The absence of Black-owned businesses clearly doesn’t stem from a lack of will or determination or capacity on the part of Black entrepreneurs. What, then, will it take to grow more Black-owned businesses capable of closing the racial wealth gap?
A number of organizations have concluded that the key is to focus on creating and supporting more high-growth Black-owned businesses, particularly in the innovation economy. Those businesses not only create the most wealth for their owners, but also create the most and best jobs for the Black community. Other organizations are focused on helping existing Black-owned small businesses break into local supply chains of large corporations and anchor institutions, filling gaps in the regional economy.
These two segments of the Black business community clearly have the most potential for wealth creation. However, they currently represent only a very small slice of the Black business community, which has been shrinking over all for the past several years.
In addition, the businesses in these two segments require the longest lead times to come to fruition. Research by the National Bureau of Economic Research found that the founders of successful, high-growth businesses tend to be much older and more experienced than the average entrepreneur, with the success rate of those businesses rising dramatically with the age of the founder. Similarly, experience suggests that the businesses with the most potential to break into local supply chains tend to be well-established in their particular market.

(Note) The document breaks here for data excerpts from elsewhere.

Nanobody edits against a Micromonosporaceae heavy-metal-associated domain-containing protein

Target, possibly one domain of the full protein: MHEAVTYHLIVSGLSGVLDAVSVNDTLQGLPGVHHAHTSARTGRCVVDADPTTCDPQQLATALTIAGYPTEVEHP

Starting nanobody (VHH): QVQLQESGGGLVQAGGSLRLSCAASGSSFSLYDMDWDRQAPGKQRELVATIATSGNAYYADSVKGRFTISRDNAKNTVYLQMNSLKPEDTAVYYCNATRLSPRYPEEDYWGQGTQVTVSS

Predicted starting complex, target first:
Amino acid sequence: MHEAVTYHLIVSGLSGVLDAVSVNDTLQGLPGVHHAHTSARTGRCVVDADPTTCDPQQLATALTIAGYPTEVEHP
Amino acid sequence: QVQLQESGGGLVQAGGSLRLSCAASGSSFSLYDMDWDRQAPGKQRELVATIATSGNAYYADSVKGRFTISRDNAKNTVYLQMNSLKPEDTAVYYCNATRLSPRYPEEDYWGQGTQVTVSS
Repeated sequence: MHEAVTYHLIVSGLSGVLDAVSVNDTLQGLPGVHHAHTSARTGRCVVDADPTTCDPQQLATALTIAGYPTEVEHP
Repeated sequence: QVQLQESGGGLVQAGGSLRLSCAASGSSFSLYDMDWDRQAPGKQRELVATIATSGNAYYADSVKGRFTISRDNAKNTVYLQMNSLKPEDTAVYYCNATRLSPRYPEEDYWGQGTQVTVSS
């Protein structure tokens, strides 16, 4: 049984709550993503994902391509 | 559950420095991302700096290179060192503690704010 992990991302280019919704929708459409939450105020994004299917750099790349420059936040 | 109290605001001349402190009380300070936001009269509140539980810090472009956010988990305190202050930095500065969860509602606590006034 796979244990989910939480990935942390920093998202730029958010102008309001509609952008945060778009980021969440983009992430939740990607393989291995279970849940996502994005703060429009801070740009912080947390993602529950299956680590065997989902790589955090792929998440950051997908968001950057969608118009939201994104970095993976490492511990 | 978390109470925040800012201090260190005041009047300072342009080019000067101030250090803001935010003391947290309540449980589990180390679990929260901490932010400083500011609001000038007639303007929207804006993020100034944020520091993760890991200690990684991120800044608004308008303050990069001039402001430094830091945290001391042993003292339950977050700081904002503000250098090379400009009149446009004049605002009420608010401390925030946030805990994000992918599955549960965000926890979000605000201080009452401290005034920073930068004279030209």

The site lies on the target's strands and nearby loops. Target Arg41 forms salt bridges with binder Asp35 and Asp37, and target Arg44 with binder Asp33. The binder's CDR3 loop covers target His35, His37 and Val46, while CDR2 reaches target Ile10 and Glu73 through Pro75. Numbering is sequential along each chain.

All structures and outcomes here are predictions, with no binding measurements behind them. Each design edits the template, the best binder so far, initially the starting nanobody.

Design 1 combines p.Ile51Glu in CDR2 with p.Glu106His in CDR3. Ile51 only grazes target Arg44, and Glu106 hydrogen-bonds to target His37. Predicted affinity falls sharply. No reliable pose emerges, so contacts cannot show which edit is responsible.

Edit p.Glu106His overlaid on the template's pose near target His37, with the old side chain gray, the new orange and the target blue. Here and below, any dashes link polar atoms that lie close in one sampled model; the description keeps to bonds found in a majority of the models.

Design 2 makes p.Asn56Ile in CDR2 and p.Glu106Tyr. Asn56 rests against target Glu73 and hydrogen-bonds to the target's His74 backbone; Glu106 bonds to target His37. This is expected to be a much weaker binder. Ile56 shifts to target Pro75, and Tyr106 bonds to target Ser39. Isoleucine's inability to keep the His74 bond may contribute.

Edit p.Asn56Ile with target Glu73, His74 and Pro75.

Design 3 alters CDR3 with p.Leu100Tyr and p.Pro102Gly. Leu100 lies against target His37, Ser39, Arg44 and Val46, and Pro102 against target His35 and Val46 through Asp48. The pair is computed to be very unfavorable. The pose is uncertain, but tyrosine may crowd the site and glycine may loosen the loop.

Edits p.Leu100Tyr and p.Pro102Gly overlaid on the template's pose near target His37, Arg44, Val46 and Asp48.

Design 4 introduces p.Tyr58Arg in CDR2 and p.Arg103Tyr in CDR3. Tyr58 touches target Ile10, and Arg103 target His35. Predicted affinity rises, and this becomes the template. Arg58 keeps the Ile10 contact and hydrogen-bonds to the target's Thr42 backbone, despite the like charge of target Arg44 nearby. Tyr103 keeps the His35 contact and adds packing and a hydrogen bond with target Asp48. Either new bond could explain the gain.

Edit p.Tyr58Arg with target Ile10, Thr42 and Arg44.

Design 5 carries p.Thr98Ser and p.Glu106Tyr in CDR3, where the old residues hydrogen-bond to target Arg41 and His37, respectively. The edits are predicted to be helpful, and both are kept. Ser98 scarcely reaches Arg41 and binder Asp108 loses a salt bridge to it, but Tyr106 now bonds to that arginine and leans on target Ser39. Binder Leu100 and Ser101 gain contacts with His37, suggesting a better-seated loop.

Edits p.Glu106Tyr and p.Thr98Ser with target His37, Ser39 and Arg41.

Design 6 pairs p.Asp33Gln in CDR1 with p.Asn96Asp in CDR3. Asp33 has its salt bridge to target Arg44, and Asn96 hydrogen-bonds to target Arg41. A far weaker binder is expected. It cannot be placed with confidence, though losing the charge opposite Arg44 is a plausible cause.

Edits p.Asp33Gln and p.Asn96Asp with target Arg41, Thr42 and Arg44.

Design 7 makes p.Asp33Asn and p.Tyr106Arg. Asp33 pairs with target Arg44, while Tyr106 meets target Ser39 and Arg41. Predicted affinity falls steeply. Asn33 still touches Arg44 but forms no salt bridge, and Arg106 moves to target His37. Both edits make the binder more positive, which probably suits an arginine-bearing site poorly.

If Black-owned businesses are to realize their full potential to close the racial wealth gap, there will need to be a lot more Black founders in the pipeline gaining experience and a lot more Black-owned businesses in the pipeline getting well-established, along with a lot more new Black entrepreneurs coming along behind them learning how to start and run a business.
I’ve come to the conclusion that this will require revitalizing Black business districts, which have historically been the wellspring and training ground for Black-owned businesses, as well as the supplier of role models and mentors so vital to the success of new Black entrepreneurs. The demise of Black business districts over the past century has removed critical middle rungs from the ladder that Black entrepreneurs must climb to grow successful and rewarding businesses.
Rebuilding Black business districts will require a large-scale, sustained, multi-generational effort. More Marshall Plan than microlending. Federal economic recovery planning and funds can help jump start this process, but ongoing support from local governments will be needed to sustain funding and to reform policies and systems that get in the way.
If successful, these revitalization efforts could usher in a new “Golden Era” for Black-owned businesses, one in which thriving Black business districts not only bring jobs and economic vitality to Black communities but also serve as engines of growth for regional economies.
Pete Carlson is president of Regional Growth Strategies and a board member of Forward Cities, a national nonprofit equipping communities and regions to grow and sustain more equitable entrepreneurial ecosystems.